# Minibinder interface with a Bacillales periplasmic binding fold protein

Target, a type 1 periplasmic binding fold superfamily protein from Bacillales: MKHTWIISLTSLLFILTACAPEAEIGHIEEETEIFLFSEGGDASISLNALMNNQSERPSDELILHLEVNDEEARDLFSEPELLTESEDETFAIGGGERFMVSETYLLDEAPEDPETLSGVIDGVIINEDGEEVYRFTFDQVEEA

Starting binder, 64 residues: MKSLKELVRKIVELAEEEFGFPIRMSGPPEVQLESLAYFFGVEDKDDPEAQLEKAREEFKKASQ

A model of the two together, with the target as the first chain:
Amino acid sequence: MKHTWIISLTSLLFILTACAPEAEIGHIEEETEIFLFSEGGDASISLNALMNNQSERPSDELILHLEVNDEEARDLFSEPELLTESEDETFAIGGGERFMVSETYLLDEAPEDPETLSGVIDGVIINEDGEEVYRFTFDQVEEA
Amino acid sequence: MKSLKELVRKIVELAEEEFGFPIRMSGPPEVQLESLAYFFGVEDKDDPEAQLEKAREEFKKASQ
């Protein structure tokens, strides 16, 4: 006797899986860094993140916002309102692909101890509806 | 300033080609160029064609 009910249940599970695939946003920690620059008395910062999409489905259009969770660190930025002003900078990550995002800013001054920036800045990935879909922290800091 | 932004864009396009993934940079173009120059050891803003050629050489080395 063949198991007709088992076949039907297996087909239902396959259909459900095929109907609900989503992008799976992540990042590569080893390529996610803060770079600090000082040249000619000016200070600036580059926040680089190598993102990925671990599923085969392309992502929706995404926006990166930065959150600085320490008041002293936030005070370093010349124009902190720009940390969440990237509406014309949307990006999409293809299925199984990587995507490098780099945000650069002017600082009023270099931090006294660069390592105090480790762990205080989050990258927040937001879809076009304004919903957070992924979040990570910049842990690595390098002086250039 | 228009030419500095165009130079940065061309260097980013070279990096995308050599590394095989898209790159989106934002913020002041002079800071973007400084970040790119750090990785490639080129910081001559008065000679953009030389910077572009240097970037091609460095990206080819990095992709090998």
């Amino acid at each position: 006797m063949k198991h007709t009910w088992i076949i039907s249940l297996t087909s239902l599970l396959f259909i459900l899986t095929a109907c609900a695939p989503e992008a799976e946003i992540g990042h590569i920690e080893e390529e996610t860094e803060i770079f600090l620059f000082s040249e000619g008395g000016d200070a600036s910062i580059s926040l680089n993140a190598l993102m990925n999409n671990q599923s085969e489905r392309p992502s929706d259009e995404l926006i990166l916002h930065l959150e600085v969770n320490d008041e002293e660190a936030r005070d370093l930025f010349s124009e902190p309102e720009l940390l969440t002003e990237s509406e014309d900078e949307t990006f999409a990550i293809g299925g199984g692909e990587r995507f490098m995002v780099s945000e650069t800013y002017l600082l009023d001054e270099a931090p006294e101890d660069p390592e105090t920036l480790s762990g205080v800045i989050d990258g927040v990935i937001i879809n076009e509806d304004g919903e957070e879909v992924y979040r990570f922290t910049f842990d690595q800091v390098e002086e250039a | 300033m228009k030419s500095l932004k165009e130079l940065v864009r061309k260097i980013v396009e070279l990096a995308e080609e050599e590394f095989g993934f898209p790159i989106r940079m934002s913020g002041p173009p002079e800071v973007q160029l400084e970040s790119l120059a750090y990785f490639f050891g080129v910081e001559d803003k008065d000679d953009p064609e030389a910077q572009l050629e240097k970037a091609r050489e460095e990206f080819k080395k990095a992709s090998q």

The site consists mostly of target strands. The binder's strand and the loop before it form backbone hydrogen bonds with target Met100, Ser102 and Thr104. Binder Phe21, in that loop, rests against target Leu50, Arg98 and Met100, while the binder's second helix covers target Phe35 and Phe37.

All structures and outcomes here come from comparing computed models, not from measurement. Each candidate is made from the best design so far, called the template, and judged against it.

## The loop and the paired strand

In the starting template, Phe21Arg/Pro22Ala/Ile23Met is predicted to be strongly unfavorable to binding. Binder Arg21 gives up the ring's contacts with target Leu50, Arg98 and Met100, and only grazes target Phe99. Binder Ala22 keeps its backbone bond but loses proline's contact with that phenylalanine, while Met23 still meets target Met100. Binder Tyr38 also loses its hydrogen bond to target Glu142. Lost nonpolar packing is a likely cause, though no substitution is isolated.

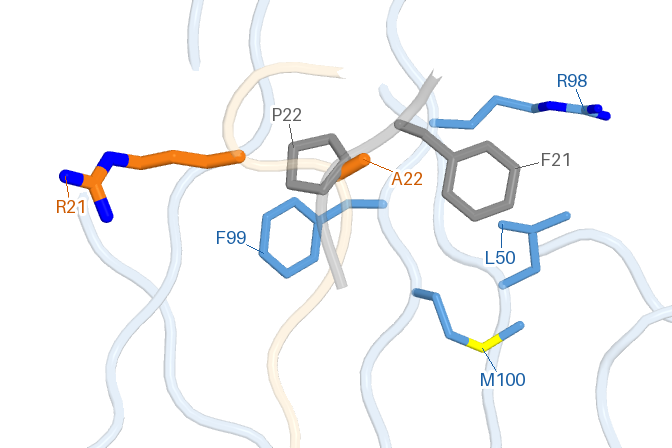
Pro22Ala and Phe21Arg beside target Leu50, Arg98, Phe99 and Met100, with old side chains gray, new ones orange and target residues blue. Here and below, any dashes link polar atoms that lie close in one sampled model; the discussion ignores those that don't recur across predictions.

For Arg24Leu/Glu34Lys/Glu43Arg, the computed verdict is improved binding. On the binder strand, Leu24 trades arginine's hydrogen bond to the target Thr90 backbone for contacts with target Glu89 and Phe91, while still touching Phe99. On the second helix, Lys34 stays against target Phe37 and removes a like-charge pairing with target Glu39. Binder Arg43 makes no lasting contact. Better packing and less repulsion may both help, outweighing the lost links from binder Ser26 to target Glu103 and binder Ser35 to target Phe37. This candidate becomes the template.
────────────────────
== WHAT NEEDS TO BE DONE ==
Please tally the lines of the entries that contain the string "fold" and reply with the count alone.

== THE COMPLETED TASK ==
2